Unlike HMAC, decode() selects an asymmetric verifying key by kid (Key ID) from the header. So when you sign, you must give the PrivateKey a kid, and when you verify, you must key the list by that same id.

No kid, no verification

For any RS*/ES* token, a missing kid in the header throws “Token header is missing ‘kid’”, and a kid with no matching key throws “Key with ‘kid’=… was not found”. Always set the third PrivateKey argument for asymmetric signing.

RSA: sign and verify

Generate a pair (see Installation), then:

sign-rsa.php
<?php

use Flytachi\Jwt\JWT;
use Flytachi\Jwt\Entity\JwtPayload;
use Flytachi\Jwt\Entity\PrivateKey;

$privateKey = openssl_pkey_get_private(file_get_contents('private.pem'));

$token = JWT::encode(
  new JwtPayload(['sub' => 'user-42', 'exp' => time() + 3600]),
  new PrivateKey($privateKey, 'RS256', 'rsa-key-1') // 3rd arg = kid
);

Verify with the public key, keyed by the same kid:

verify-rsa.php
<?php

use Flytachi\Jwt\JWT;
use Flytachi\Jwt\Entity\PublicKey;

$publicKey = openssl_pkey_get_public(file_get_contents('public.pem'));

$payload = JWT::decode($token, [
  'rsa-key-1' => new PublicKey($publicKey, 'RS256'),
]);

echo $payload->getClaim('sub'); // user-42

ECDSA: smaller keys, same flow

ECDSA gives you much shorter keys and signatures for equivalent security.
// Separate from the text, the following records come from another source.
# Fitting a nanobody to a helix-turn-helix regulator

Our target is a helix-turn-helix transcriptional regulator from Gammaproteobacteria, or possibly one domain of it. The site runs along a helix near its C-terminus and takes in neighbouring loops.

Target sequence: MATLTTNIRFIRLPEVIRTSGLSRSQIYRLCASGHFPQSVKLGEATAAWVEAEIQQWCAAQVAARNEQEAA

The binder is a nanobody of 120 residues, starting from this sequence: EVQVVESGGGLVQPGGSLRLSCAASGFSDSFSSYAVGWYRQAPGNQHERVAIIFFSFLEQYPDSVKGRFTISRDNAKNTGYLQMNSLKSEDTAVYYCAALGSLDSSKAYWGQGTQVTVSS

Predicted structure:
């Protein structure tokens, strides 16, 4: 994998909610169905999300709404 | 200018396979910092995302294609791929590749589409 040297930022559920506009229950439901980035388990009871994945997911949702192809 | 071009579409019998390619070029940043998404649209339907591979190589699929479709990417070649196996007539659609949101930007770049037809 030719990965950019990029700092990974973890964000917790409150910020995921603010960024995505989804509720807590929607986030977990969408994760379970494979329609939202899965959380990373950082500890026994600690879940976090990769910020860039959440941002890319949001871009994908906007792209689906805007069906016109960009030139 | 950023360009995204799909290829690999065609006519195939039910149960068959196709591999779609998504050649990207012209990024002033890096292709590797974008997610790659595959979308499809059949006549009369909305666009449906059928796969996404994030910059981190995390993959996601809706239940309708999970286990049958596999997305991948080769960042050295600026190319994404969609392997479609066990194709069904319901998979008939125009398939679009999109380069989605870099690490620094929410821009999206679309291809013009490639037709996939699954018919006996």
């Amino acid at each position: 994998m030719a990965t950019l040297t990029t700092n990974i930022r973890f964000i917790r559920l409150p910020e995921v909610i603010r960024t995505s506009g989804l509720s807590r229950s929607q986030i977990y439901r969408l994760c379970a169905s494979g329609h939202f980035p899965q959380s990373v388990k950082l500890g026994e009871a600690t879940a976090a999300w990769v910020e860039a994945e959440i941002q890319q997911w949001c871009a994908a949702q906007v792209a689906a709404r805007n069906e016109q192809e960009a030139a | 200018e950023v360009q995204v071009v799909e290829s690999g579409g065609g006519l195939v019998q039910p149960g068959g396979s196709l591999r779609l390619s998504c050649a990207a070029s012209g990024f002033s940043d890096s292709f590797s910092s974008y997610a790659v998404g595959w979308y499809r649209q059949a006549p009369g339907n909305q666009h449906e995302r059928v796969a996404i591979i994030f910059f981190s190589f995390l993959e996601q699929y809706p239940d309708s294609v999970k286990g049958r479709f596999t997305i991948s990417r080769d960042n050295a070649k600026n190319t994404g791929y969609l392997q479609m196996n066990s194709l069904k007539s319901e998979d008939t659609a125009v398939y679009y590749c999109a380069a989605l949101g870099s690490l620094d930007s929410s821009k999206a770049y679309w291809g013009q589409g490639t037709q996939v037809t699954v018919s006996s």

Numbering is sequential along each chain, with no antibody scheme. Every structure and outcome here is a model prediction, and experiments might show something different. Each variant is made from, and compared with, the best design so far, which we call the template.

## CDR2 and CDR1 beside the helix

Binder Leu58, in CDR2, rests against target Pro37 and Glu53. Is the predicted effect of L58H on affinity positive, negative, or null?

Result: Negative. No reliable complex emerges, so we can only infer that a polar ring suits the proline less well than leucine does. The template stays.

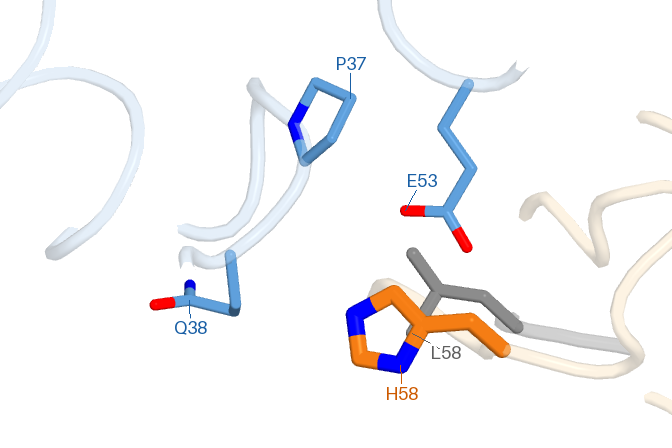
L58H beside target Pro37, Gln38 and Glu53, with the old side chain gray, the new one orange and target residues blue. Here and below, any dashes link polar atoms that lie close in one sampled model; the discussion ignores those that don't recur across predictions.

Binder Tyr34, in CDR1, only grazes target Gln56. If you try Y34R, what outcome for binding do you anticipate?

The code is identical apart from the algorithm and curve:

php
use Flytachi\Jwt\JWT;
use Flytachi\Jwt\Entity\JwtPayload;
use Flytachi\Jwt\Entity\PrivateKey;
use Flytachi\Jwt\Entity\PublicKey;

$privateKey = openssl_pkey_get_private(file_get_contents('ec-private.pem'));
$token = JWT::encode(
  new JwtPayload(['sub' => 'user-42', 'exp' => time() + 3600]),
  new PrivateKey($privateKey, 'ES256', 'ec-key-1')
);

$publicKey = openssl_pkey_get_public(file_get_contents('ec-public.pem'));
$payload = JWT::decode($token, [
  'ec-key-1' => new PublicKey($publicKey, 'ES256'),
]);

Curves map to algorithms

ES256 needs a P-256 key, ES384 a P-384 key, and ES512 a P-521 key. The library converts ECDSA’s raw signature to ASN.1 DER for OpenSSL automatically — see the Security model. Generate curves as shown in Installation.

Serve your public keys as a JWKS

Because the public key is safe to publish, the common pattern is to expose it as a JSON Web Key Set that verifiers fetch. You can build one entry from a parsed key, or just publish the standard fields your keys already have:

json
{
"keys": [
  {
    "kty": "RSA",
    "alg": "RS256",
    "kid": "rsa-key-1",
    "use": "sig",
    "n": "0vx7agoebGcQ...",
    "e": "AQAB"
  }
]
}

Consumers then verify without ever touching your private key — see Verifying with JWKS.

Choosing RSA vs ECDSA

RSA (RS*) ECDSA (ES*)
Key size (comparable security) 2048–4096 bit 256–521 bit
Signature size large small
Sign speed slower faster
Verify speed fast fast
Ubiquity universal very wide

Pick RSA for maximum interoperability with older systems; pick ECDSA for smaller tokens and faster signing. Both keep the private key private.